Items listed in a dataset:

====

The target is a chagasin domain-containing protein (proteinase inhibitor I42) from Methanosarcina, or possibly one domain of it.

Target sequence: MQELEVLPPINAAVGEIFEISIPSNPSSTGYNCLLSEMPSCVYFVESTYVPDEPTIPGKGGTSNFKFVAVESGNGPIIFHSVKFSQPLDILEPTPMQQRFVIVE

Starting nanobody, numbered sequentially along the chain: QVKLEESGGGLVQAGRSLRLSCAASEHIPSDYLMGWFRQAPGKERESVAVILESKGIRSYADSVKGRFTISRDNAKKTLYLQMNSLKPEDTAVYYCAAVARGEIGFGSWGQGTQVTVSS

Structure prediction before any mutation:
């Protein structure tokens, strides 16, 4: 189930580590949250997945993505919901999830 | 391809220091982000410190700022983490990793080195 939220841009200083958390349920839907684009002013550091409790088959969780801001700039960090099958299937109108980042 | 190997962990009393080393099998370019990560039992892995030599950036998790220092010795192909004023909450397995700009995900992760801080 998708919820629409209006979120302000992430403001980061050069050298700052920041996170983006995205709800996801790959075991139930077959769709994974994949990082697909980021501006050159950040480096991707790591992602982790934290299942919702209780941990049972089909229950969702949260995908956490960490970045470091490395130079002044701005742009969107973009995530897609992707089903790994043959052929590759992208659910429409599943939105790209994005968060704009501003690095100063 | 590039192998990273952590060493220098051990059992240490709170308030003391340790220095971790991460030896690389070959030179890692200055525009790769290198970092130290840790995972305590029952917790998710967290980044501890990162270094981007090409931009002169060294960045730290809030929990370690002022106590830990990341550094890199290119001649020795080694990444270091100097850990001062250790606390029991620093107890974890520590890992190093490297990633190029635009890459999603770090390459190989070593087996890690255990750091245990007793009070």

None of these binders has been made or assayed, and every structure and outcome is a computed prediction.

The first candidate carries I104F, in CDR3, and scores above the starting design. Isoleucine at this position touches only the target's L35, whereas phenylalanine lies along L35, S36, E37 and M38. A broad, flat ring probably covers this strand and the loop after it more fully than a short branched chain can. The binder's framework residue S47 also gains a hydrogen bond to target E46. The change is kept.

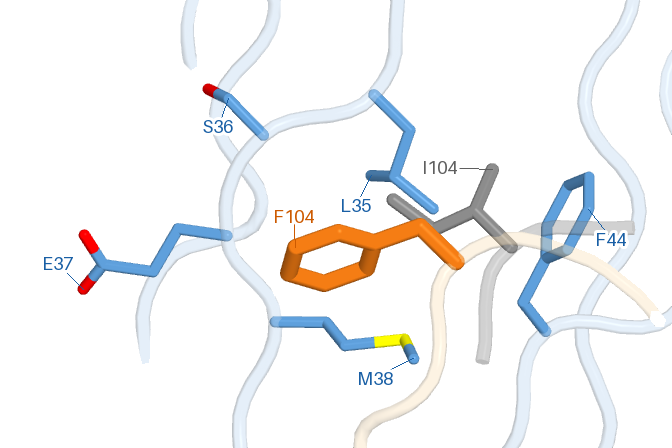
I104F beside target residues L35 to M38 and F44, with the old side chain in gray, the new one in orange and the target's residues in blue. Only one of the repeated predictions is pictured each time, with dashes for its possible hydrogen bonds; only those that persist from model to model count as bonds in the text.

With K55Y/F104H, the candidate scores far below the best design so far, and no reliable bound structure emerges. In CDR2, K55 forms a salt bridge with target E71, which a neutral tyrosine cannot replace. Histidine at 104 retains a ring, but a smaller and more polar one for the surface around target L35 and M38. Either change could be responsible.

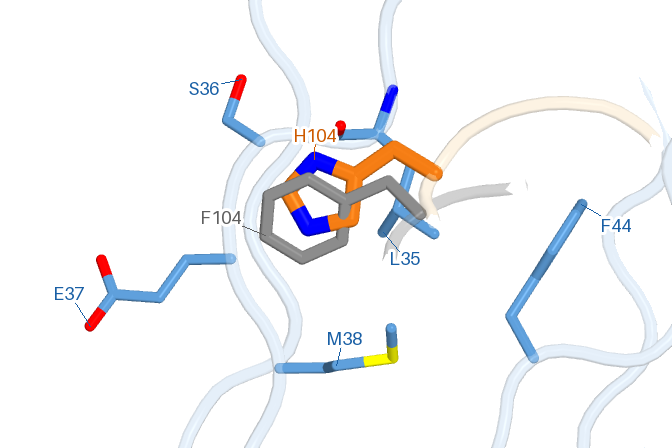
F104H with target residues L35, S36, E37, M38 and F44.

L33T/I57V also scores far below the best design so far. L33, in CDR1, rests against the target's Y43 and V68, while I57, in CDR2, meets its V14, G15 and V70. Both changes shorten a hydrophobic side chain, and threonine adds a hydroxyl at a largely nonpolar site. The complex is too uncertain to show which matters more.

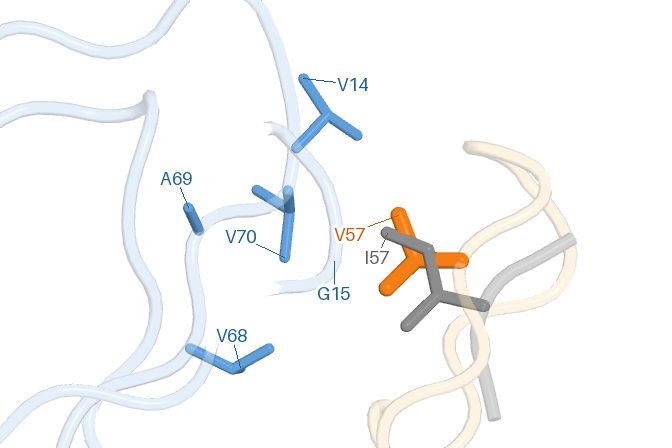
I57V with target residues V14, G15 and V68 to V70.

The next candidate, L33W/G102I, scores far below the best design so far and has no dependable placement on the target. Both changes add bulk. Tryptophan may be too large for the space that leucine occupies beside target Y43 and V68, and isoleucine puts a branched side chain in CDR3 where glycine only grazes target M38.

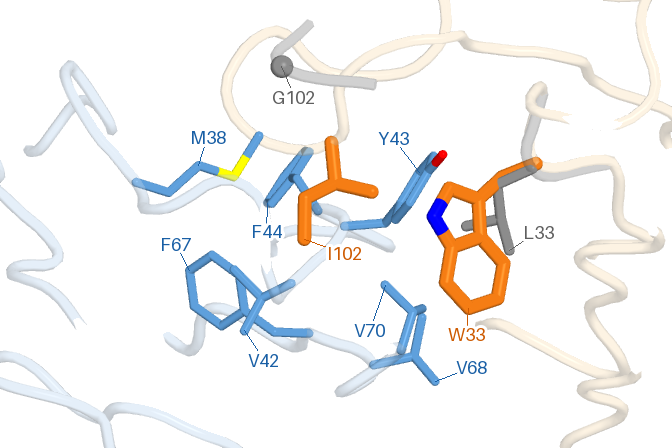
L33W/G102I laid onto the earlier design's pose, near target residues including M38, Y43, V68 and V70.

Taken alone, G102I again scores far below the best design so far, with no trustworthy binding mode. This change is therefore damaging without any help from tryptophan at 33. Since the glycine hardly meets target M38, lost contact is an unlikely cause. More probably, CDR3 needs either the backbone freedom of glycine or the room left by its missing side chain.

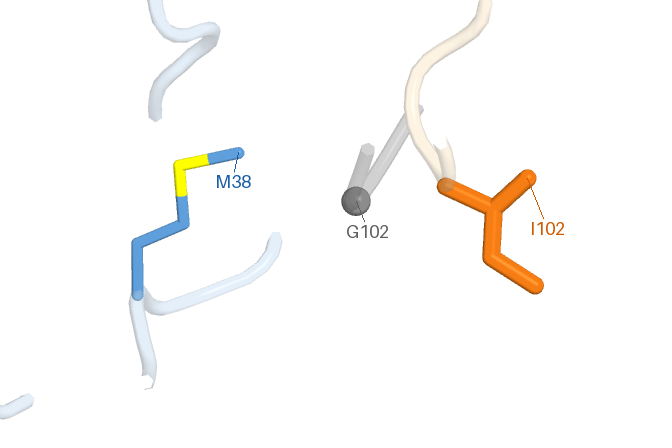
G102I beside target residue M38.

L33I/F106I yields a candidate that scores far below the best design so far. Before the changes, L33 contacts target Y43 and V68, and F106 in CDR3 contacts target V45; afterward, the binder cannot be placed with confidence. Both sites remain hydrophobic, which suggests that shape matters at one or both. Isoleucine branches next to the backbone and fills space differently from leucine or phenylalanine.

====

### Task prompt
Give back exactly the lines from the first line of the records through the line holding "None of these", including both of those lines and leaving out all others.

### Result for this exercise
The target is a chagasin domain-containing protein (proteinase inhibitor I42) from Methanosarcina, or possibly one domain of it.

Target sequence: MQELEVLPPINAAVGEIFEISIPSNPSSTGYNCLLSEMPSCVYFVESTYVPDEPTIPGKGGTSNFKFVAVESGNGPIIFHSVKFSQPLDILEPTPMQQRFVIVE

Starting nanobody, numbered sequentially along the chain: QVKLEESGGGLVQAGRSLRLSCAASEHIPSDYLMGWFRQAPGKERESVAVILESKGIRSYADSVKGRFTISRDNAKKTLYLQMNSLKPEDTAVYYCAAVARGEIGFGSWGQGTQVTVSS

Structure prediction before any mutation:
């Protein structure tokens, strides 16, 4: 189930580590949250997945993505919901999830 | 391809220091982000410190700022983490990793080195 939220841009200083958390349920839907684009002013550091409790088959969780801001700039960090099958299937109108980042 | 190997962990009393080393099998370019990560039992892995030599950036998790220092010795192909004023909450397995700009995900992760801080 998708919820629409209006979120302000992430403001980061050069050298700052920041996170983006995205709800996801790959075991139930077959769709994974994949990082697909980021501006050159950040480096991707790591992602982790934290299942919702209780941990049972089909229950969702949260995908956490960490970045470091490395130079002044701005742009969107973009995530897609992707089903790994043959052929590759992208659910429409599943939105790209994005968060704009501003690095100063 | 590039192998990273952590060493220098051990059992240490709170308030003391340790220095971790991460030896690389070959030179890692200055525009790769290198970092130290840790995972305590029952917790998710967290980044501890990162270094981007090409931009002169060294960045730290809030929990370690002022106590830990990341550094890199290119001649020795080694990444270091100097850990001062250790606390029991620093107890974890520590890992190093490297990633190029635009890459999603770090390459190989070593087996890690255990750091245990007793009070």

None of these binders has been made or assayed, and every structure and outcome is a computed prediction.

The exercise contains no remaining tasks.